◆ **What the task asks**
In the material below, how many lines contain the string "tail"? Reply with the number only.

+ + + + +

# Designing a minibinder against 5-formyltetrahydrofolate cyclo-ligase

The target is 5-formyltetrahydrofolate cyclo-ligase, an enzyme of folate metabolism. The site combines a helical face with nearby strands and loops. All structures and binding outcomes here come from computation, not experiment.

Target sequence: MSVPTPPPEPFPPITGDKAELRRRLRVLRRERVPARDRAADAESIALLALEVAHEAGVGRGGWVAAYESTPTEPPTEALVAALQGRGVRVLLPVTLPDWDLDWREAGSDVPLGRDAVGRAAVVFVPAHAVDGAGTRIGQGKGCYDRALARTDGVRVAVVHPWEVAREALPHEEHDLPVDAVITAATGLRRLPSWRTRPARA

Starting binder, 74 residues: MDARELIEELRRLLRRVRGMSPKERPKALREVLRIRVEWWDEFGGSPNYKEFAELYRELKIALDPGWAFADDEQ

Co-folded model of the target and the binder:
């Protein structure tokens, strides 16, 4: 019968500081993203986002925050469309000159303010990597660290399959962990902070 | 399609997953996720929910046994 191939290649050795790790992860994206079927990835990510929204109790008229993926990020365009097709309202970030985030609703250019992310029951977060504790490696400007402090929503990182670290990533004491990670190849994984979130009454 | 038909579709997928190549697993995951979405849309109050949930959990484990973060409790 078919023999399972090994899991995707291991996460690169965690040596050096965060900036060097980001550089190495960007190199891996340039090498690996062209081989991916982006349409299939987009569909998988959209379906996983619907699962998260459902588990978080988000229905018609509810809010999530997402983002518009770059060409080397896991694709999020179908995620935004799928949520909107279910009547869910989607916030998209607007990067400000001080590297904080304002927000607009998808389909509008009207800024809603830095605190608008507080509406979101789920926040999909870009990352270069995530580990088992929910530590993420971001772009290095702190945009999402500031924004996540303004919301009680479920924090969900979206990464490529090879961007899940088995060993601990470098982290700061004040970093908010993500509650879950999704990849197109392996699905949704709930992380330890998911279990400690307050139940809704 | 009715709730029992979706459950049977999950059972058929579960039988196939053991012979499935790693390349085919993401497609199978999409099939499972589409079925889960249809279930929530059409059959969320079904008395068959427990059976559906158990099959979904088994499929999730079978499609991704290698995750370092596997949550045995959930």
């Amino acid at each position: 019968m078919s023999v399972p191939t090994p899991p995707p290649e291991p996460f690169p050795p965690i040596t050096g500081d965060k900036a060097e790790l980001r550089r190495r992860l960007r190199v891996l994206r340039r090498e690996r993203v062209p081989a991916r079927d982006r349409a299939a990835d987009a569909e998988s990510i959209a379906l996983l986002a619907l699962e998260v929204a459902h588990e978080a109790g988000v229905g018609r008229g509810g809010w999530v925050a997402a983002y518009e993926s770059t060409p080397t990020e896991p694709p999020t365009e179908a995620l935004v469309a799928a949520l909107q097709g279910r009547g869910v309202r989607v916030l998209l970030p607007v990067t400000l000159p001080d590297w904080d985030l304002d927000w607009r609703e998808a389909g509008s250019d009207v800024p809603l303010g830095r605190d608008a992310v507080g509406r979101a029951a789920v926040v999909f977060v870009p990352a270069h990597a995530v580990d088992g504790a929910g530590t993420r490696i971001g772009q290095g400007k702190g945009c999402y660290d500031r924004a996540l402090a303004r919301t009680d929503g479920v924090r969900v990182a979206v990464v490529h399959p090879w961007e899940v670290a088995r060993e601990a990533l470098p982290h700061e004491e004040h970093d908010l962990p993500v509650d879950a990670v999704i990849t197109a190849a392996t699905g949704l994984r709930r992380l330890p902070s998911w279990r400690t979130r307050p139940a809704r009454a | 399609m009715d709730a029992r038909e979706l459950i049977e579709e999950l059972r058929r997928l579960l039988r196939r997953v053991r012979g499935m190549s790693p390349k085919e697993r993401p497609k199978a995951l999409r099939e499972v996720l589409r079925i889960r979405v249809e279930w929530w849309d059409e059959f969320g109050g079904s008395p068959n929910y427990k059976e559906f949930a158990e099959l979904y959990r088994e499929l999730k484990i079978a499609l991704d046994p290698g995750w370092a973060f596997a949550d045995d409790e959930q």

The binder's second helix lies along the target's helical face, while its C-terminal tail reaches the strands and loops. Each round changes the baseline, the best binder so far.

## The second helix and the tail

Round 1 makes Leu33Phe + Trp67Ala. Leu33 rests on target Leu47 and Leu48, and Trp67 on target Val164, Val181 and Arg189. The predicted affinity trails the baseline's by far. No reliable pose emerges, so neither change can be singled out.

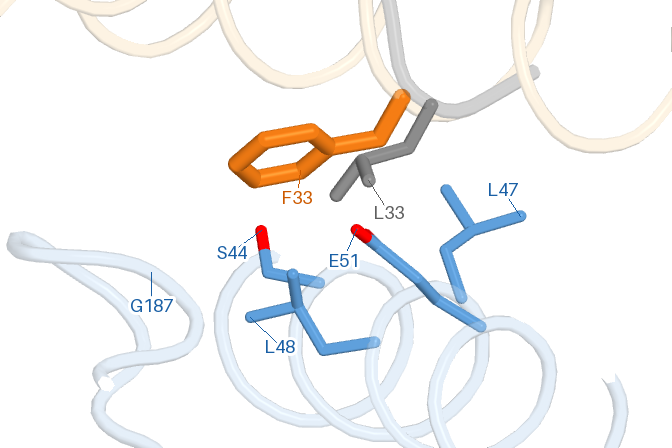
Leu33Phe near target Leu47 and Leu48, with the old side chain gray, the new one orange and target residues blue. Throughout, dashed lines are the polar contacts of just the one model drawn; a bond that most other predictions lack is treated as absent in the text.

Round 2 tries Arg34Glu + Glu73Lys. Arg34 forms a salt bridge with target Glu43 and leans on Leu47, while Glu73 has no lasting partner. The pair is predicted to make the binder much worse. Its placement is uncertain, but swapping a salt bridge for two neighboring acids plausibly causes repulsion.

+ + + + +

◆ **Reply to the task**
2